The point of all this {possibly a rambling all this!} is that new life is both magnificent and wearying and I've learned the hard way that we can neither live off the excitement of the new nor can we just keep barreling down the road running to see if another new thing is waiting for us. If we do not stop and take extra time to be filled up then we move to another kind of weary which is we become 'jaded.' Jaded is a world-weariness - it is an experience not so much of darkness as it is one of mono-chromatic blahness and impatient irritation and in my experience, when I become 'jaded' I begin to indulge my senses: eating, drinking, shopping, 'media' {movies, TV, computer} binging - all in an attempt to feel something 'good.' I don't wish to do that as then I'll just need to untangle myself from those experiences and to be honest, I do not want to waste either the time or energy having to do that.

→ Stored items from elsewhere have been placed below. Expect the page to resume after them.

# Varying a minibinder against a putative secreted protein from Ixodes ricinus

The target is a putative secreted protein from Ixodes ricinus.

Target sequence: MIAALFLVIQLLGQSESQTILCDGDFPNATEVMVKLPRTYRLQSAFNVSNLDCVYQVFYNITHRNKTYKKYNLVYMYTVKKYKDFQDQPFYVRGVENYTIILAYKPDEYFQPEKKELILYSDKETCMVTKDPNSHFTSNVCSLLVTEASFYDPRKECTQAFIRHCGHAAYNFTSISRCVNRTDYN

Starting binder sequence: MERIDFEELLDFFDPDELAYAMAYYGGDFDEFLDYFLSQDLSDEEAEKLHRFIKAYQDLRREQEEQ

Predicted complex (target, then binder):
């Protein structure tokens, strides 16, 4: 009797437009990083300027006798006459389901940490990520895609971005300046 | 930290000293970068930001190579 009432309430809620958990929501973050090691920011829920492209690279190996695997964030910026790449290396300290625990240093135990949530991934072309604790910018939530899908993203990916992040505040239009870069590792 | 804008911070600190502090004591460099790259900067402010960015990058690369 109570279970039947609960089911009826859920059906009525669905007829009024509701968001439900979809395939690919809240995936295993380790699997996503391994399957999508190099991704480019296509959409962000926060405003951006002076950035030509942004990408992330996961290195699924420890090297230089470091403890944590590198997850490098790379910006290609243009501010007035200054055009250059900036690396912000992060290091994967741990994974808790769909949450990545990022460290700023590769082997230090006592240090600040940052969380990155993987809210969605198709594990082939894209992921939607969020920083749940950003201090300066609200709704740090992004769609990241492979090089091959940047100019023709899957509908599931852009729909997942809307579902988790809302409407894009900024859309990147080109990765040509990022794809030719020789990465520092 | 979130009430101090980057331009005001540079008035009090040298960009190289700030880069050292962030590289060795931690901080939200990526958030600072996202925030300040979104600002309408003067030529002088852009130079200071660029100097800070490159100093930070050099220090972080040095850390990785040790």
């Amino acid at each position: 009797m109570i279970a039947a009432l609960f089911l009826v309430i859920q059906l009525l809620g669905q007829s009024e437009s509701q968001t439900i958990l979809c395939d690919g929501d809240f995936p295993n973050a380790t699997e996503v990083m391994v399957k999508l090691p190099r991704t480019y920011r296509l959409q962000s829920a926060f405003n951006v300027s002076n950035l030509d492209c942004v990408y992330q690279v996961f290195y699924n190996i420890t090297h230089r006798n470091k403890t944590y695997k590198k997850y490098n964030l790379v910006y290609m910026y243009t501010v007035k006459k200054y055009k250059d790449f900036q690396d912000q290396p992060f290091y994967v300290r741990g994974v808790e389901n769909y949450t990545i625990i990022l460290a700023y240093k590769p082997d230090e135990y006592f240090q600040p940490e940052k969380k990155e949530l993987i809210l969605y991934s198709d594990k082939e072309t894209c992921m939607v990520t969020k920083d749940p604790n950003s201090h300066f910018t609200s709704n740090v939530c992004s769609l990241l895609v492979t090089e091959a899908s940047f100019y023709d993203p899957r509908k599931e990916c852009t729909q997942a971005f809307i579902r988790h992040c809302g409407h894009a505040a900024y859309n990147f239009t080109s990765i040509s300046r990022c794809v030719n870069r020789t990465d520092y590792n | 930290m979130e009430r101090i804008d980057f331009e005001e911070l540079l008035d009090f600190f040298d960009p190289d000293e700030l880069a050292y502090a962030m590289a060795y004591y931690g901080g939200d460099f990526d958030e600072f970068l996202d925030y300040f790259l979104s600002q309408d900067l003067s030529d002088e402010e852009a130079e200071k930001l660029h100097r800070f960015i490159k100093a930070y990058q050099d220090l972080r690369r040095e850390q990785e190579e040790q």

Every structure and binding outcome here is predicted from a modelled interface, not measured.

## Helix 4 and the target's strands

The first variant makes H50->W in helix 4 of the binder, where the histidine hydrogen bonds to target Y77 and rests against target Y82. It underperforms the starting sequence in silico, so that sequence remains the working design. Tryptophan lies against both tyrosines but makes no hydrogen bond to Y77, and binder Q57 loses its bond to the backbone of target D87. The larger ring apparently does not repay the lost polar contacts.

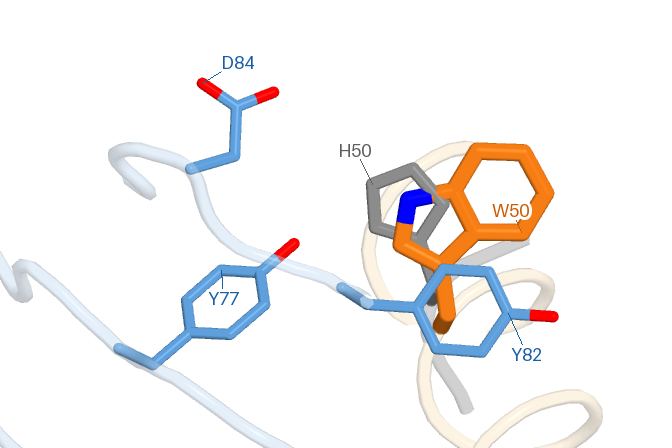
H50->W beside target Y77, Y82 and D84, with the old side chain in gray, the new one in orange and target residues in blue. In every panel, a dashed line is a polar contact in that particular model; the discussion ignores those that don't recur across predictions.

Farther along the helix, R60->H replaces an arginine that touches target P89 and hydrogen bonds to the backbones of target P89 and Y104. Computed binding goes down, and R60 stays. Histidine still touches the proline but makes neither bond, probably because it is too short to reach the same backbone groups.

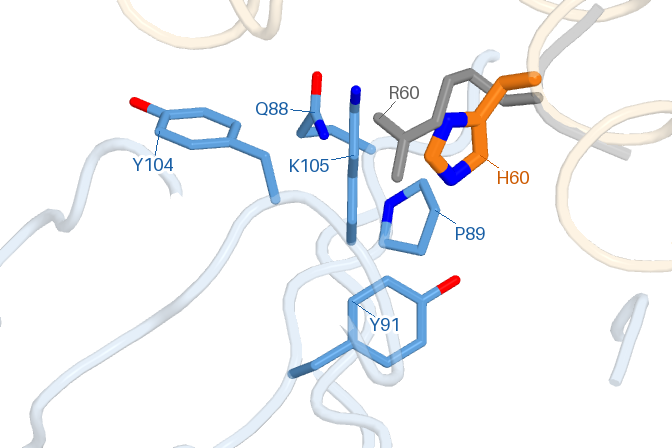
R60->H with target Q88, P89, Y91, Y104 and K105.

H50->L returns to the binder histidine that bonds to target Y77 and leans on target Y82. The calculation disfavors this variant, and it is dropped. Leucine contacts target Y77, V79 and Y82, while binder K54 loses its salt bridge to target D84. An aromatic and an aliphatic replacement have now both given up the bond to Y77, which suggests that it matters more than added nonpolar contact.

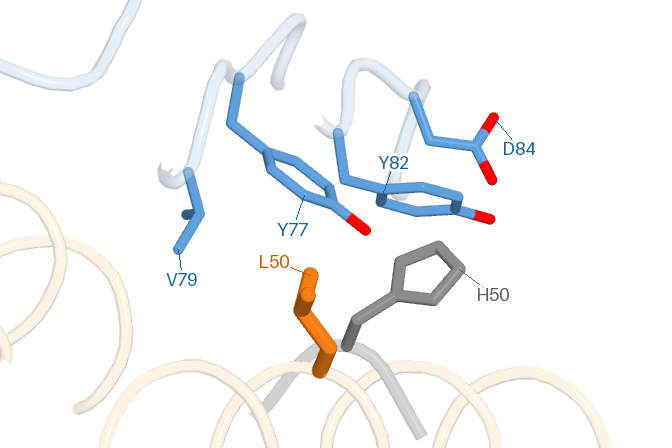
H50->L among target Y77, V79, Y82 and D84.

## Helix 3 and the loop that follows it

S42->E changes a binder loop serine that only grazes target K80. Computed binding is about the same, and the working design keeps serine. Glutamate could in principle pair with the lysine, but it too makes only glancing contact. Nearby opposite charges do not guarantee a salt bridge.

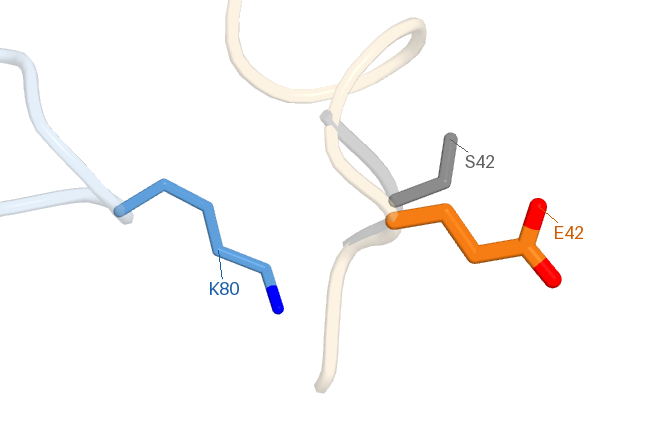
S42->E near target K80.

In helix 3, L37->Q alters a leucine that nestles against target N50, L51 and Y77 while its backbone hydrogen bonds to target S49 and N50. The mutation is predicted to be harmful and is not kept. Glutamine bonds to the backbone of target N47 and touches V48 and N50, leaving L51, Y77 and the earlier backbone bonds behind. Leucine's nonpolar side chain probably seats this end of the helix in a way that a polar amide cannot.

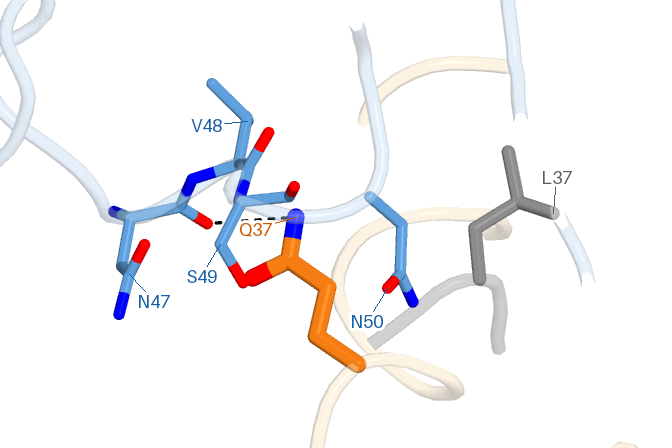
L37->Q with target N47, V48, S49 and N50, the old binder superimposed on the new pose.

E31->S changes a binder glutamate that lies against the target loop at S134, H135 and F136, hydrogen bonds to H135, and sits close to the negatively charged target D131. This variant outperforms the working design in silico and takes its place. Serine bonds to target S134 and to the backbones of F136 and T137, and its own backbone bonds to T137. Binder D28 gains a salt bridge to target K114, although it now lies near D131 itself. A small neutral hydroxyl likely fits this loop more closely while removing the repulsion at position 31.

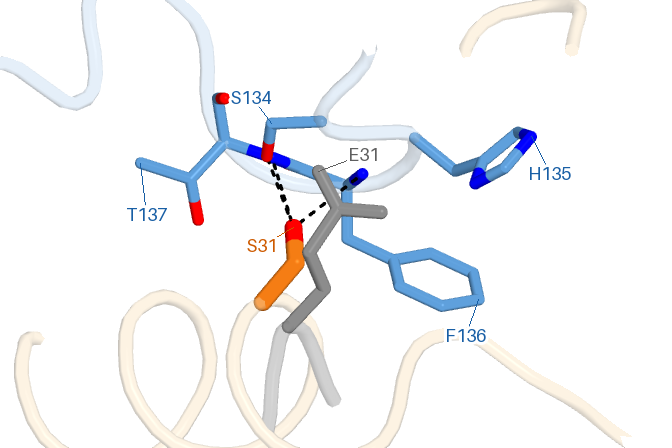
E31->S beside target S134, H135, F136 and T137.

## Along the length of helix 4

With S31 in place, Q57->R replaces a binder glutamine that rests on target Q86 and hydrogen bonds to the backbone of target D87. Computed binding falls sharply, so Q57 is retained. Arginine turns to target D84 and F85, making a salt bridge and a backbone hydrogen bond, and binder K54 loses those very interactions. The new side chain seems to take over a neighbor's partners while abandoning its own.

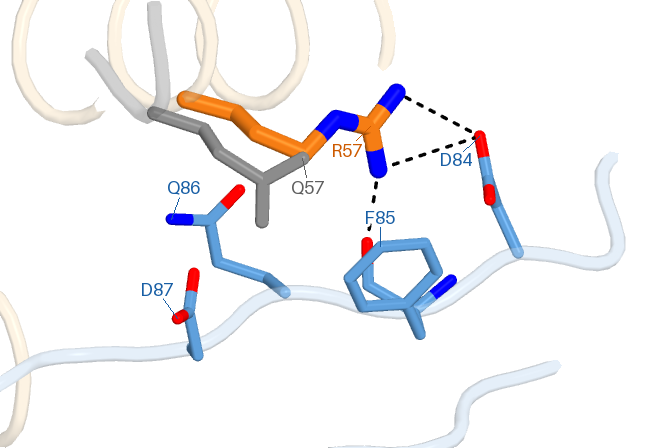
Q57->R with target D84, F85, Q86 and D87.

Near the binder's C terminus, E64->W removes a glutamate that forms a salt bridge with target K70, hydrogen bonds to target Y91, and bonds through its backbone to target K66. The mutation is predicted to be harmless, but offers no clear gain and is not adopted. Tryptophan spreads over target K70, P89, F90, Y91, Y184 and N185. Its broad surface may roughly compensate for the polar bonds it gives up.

I will stop my rambling here but I'd like to leave you a poem by Mary Oliver. The poem is titled Happiness and I chose it in order to remind myself that without balance - without taking extra time to be available to the ministrations of the Spirit - I am not able to experience being happy. Without being happy - serene and creative - I have nothing to extend to the world and then I just get lost in myself and how the world is reacting to that self. Trust me - it's a yucky place to end up!

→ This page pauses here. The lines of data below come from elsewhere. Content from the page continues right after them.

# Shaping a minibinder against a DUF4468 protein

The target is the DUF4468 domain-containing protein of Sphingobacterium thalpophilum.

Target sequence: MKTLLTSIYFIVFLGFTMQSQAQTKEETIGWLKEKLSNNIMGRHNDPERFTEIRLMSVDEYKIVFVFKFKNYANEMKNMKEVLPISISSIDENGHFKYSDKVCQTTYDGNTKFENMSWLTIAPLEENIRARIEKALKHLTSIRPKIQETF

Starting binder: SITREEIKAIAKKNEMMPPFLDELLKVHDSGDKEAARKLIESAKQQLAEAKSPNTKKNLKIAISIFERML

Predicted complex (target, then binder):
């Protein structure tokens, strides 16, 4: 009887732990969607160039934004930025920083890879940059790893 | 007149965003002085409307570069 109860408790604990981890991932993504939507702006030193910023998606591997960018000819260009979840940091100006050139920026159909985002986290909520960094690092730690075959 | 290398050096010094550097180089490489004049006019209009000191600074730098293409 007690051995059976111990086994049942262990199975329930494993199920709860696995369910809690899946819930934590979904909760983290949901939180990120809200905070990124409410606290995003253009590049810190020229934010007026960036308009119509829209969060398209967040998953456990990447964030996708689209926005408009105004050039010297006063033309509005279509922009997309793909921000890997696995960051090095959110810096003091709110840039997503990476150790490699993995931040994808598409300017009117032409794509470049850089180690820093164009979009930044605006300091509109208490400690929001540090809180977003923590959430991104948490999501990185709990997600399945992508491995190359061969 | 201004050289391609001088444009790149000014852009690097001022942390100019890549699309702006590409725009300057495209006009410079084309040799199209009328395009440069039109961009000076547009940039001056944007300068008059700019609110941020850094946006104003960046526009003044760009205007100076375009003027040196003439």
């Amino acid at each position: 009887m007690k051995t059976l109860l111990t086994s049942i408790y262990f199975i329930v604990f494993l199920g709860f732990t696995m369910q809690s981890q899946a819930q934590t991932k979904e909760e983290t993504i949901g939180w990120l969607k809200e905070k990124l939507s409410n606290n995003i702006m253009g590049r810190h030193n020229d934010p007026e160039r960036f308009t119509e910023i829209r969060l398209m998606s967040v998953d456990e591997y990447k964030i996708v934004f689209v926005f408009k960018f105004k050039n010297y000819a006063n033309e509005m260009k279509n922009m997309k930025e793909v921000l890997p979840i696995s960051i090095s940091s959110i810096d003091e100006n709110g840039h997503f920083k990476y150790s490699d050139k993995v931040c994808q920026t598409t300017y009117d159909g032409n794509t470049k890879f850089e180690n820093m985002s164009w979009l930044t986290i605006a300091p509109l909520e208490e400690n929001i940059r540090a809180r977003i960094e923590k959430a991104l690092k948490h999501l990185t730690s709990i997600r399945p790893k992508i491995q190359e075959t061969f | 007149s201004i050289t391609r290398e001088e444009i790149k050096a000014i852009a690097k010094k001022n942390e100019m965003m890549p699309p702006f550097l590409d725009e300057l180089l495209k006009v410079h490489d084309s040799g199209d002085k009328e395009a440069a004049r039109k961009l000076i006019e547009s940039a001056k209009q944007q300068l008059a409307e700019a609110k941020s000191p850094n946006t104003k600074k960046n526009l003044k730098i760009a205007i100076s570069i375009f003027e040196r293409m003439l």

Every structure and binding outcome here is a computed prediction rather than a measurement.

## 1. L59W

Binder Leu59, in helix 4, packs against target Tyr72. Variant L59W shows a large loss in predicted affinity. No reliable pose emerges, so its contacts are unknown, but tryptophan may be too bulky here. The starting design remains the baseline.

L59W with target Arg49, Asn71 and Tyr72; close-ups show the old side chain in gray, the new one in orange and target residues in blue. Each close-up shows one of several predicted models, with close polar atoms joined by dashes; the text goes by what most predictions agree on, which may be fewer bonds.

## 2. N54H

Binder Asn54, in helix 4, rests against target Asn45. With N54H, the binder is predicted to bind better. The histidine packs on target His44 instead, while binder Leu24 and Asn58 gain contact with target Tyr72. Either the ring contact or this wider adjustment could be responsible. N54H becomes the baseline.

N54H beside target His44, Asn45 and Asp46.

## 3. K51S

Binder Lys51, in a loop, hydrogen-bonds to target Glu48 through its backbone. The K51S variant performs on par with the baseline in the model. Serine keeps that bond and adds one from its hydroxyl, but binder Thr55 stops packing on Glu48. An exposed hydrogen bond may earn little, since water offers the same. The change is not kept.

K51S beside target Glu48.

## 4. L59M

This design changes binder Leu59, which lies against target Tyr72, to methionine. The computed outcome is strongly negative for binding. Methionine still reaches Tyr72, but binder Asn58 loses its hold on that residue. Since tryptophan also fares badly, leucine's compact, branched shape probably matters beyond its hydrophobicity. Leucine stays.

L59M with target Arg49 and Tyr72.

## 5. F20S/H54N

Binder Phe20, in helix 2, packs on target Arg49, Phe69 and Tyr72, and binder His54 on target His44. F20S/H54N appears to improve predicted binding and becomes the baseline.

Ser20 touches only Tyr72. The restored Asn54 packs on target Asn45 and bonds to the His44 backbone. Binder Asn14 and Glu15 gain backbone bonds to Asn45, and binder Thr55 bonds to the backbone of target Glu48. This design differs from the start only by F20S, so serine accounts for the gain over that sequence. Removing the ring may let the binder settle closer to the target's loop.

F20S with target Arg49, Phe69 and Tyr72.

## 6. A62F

Happy is always a result of balance in life for happiness is really nothing more than being able to be receptive to the Goodness that is all around each of us all the time. Receptivity requires that my interior-energy be renewed. I hope you enjoy the poem ... Mary Oliver always renews my Spirit.
Happiness
In the afternoon I watched
the she-bear; she was looking
for the secret bin of sweetness -
honey, that the bees store
in the tress' soft caves.
Black block of gloom, she climbed down
tree after tree and shuffled on
through the woods. And then
she found it! The honey-house deep
as heartwood, and dipped into it
among the swarming bees - honey and comb
she lipped and tongued and scooped out
in her black nails, until
maybe she grew full, or sleepy or maybe
a little drunk, and sticky
down the rugs of her arms,
and began to hum and sway.
I saw her let go of the branches,
I saw her lift her honeyed muzzle
into the leaves, and her thick arms,
as though she would fly -
an enormous bee
all sweetness and wings -
down into the meadows, the perfection
of honeysuckle and roses and clover -
to float and sleep in the sheer nets
swaying from flower to flower
day after shining day.
Ah - Mary Oliver truly understands that when we take time to 'dip into the honeyed sweetness' amid the 'swarming bees', truly we are then able to "sway from flower to flower - day after shining day."